Prehistoric, Ancient Classical and Medieval Art
Episode #1 of the course “Art Movements Throughout European History”
Art has been a part of human life since prehistoric times. With an appreciation and desire for beauty as part of their daily lives, prehistoric people created small, portable objects such as jewelry and religious artifacts that fit their nomadic lifestyles. One early example, the Venus of Willendorf, shows how prehistoric peoples created art to represent their hopes, dreams, and aesthetic values. Primitive cave painters in France used their hands and simple brushes, with paints created from charcoal and plants, to document their lives.

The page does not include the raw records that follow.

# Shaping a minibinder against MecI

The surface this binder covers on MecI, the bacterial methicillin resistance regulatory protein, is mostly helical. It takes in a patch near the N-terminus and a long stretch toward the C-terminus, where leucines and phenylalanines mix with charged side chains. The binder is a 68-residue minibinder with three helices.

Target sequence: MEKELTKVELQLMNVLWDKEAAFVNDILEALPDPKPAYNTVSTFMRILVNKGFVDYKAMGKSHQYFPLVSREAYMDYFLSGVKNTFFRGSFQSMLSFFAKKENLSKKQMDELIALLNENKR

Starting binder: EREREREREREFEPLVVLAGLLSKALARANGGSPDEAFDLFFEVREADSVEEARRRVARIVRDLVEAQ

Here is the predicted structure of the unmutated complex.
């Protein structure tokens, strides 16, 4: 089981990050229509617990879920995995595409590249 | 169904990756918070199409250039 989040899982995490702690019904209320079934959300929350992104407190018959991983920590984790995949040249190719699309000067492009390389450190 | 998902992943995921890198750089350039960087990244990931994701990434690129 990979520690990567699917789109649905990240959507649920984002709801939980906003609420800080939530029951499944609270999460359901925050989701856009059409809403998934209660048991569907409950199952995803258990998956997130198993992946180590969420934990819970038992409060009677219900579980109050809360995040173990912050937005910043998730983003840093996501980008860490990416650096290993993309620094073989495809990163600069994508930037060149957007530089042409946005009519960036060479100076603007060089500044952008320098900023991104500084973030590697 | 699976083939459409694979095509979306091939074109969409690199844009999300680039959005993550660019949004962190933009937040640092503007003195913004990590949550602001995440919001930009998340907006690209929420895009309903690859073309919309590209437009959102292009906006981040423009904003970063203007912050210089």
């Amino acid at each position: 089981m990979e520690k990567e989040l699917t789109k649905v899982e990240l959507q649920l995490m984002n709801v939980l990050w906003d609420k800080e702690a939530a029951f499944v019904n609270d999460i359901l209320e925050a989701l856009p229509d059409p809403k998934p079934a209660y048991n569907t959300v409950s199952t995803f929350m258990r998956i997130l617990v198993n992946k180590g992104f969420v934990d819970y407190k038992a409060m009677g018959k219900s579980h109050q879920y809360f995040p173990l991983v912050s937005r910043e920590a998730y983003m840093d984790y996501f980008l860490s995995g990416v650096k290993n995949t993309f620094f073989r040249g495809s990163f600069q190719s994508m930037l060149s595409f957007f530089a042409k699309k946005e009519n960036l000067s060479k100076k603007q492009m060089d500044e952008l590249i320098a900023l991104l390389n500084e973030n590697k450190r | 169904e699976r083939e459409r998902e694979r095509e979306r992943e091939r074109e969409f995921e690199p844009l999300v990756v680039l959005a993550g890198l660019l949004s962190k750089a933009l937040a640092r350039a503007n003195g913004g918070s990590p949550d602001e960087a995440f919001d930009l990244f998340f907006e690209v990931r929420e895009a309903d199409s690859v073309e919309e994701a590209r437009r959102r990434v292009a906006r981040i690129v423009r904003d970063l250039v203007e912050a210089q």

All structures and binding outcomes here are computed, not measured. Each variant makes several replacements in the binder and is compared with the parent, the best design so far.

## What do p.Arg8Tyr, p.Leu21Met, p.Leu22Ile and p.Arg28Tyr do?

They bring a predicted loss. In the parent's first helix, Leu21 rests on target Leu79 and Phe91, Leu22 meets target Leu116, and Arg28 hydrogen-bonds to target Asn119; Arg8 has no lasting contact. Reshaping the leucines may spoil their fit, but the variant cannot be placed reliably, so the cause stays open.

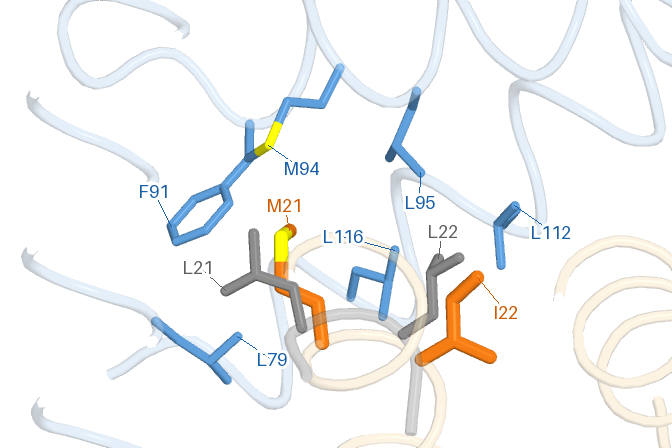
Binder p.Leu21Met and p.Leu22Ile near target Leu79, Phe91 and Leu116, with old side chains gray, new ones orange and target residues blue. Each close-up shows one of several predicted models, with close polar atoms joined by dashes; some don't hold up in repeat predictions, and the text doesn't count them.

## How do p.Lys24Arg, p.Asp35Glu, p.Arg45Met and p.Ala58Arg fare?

As people settled into societies, artists became integrated into culture.
Venus of Willendorf
Wall Paintings @ Lascaux, France ca. 15,000-13,000 BCE
8th-century BC votive horse from Olympia (Louvre)

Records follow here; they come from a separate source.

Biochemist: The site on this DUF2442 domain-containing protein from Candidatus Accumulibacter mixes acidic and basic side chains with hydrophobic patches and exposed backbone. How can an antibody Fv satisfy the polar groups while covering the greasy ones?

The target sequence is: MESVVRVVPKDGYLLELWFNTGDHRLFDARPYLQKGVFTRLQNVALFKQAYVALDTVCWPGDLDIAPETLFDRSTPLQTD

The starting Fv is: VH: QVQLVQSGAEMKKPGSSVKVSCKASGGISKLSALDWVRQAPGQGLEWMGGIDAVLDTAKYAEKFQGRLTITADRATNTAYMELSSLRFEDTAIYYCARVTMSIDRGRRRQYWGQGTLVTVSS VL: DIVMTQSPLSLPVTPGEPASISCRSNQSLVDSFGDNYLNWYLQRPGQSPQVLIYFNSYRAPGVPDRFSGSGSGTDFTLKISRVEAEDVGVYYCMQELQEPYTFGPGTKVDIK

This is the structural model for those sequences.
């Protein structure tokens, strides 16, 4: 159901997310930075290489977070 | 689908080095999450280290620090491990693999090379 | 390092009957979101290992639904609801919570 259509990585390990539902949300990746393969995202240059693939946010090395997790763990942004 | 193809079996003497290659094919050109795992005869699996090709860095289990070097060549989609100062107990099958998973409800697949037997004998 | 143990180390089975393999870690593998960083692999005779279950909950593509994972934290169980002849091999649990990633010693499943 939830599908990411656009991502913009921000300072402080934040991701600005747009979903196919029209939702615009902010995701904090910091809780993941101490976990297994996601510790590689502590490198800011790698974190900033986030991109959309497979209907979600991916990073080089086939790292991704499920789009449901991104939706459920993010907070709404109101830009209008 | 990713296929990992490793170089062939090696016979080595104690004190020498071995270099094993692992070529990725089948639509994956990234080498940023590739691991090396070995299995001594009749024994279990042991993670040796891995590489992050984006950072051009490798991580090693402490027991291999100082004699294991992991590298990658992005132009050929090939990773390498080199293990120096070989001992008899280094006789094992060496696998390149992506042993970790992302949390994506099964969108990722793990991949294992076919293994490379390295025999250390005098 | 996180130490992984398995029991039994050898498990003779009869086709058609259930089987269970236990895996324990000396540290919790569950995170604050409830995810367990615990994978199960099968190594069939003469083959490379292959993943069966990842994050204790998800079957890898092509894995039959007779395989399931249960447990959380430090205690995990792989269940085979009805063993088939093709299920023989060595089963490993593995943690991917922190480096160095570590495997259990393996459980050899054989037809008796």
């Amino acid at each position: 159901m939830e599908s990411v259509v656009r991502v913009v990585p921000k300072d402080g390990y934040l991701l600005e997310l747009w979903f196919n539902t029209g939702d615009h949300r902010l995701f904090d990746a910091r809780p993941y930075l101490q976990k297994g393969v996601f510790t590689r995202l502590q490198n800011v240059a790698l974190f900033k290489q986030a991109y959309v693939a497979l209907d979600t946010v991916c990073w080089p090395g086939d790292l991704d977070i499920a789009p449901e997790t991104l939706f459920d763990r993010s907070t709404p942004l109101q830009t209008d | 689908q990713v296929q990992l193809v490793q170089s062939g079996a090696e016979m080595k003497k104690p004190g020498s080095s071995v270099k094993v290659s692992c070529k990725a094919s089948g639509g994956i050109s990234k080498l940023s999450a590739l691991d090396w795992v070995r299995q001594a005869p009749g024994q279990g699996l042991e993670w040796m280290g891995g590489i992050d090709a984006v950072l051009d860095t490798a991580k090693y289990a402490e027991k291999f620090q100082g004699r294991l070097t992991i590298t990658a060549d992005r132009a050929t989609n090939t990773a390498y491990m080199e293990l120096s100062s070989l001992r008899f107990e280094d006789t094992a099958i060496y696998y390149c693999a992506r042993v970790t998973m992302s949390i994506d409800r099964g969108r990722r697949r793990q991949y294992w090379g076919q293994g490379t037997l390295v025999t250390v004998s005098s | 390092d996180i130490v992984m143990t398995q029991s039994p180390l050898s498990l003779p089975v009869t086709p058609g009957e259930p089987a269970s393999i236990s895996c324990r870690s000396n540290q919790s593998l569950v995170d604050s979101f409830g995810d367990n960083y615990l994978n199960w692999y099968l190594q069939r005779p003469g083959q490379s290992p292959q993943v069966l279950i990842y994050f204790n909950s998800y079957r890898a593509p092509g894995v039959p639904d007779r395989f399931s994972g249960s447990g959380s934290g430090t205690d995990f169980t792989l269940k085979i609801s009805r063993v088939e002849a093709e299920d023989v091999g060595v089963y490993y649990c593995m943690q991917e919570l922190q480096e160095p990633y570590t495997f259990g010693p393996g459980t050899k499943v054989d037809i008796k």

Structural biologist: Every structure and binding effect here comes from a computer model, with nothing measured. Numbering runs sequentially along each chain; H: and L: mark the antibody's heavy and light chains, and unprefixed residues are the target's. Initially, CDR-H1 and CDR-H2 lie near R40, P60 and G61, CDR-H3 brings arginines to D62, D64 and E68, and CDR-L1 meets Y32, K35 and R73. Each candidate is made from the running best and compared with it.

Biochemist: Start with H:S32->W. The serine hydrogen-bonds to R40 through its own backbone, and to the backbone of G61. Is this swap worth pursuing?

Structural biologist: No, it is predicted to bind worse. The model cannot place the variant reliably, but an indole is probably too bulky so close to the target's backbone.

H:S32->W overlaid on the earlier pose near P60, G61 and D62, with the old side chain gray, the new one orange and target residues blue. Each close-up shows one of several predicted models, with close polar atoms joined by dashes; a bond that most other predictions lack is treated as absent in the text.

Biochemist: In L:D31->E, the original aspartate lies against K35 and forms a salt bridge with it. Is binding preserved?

The largest societies of the ancient world became the blueprint for centuries of artists. Classic art is associated with the ancient Greeks and Romans. A culture that valued education highly, ancient Greeks incorporated mathematics into artwork and architecture, and religious and historical themes were common. They also invented materials and methods that made artwork last longer.

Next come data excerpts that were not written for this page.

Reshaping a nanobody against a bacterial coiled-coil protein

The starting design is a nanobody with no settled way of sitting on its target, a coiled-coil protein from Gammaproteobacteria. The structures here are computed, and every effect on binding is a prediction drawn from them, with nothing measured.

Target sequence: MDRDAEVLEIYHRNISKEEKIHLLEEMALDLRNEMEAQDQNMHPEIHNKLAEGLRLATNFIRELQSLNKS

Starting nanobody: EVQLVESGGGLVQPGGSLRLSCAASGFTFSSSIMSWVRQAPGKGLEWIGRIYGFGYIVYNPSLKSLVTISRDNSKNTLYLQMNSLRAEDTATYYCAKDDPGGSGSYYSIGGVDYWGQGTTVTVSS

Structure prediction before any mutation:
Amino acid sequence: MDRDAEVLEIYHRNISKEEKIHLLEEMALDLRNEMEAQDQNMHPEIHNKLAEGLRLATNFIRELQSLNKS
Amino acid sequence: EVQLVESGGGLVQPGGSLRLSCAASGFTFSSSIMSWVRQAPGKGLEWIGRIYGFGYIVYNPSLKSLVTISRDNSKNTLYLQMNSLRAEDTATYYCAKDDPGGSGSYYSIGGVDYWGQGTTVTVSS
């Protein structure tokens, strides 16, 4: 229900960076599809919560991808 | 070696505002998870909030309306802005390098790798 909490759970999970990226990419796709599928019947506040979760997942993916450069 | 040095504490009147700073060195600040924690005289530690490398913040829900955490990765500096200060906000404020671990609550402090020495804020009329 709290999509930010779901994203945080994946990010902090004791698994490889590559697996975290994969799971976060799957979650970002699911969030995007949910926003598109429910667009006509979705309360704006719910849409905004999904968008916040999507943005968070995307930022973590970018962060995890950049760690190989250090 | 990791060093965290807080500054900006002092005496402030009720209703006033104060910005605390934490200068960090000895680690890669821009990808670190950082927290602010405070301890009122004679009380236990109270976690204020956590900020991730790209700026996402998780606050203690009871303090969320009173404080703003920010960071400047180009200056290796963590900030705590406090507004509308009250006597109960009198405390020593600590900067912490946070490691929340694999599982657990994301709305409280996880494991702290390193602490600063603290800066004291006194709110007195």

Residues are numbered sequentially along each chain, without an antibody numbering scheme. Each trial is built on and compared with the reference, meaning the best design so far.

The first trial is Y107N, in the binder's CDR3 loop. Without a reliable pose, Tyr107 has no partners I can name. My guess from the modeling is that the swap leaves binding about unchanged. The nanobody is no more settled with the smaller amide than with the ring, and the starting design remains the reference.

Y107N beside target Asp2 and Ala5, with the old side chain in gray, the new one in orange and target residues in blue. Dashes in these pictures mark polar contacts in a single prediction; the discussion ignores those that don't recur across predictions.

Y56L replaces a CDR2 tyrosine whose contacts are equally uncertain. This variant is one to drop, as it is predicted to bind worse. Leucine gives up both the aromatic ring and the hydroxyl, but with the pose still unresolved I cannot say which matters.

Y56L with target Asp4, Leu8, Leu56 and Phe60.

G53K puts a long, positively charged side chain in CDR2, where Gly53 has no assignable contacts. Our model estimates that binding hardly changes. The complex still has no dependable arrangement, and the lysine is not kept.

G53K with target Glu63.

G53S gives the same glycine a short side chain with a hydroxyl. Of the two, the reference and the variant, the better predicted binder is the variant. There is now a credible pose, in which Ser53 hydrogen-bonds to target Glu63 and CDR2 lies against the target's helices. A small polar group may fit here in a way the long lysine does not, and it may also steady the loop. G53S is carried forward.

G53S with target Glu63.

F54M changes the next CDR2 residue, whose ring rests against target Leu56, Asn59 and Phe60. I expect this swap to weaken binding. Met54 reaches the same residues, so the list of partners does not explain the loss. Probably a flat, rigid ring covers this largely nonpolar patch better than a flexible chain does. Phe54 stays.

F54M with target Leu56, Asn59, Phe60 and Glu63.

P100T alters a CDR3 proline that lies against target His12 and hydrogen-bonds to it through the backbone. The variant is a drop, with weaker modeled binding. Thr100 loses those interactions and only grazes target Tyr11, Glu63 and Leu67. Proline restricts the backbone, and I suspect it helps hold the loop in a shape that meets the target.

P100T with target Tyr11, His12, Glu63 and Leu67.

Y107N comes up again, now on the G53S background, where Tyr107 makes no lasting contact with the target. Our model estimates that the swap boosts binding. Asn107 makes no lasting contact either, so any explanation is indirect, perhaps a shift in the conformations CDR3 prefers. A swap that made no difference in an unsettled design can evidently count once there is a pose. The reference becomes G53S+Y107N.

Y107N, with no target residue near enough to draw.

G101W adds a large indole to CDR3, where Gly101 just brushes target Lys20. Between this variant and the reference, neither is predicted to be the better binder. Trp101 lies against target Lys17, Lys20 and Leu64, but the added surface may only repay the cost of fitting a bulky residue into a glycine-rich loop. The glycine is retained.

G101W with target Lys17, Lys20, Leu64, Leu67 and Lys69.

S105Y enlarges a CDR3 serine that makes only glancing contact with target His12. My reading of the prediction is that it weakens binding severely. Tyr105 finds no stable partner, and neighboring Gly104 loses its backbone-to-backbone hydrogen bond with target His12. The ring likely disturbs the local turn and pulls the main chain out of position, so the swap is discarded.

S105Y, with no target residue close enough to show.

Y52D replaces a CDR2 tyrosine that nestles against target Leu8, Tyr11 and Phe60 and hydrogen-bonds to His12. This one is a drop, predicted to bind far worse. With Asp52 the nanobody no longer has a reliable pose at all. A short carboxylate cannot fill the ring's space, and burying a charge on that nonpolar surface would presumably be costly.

The Roman Empire revitalized principles of Greek art, focusing on proportion, depictions of the heavens, and their imperial legacy. Roman artists incorporated local styles from the cultures that were assimilated into the empire. Until it fell, the Roman Empire included the most diverse group of artists in history.
Laocoön and His Sons (Late Hellenistic), Vatican Museum
Augustus of Prima Porta, statue of the emperor Augustus, 1st century CE. Vatican Museums
The Middle Ages describes the time between the fall of the Roman Empire and the rise of the Renaissance. Medieval art was often commissioned for church buildings or wealthy religious people, and it focuses on holy subjects such as saints. Medieval artists considered the subject more important than technique.
They rarely depicted landscapes or scenes without humans, and they painted flat perspectives without concern for capturing realistic elements. In approximately 1000 CE, European artistic style incorporated elements of ancient Roman art such as bold colors and less rigid human figures.
Reconstruction of the temple of Jerusalem, William of Tyre (Medieval art)
This Romanesque style later developed into Gothic art in the 13th century, which designed architecture to be more angular and ethereal and began to portray a more realistic, bolder depiction of human and religious subjects.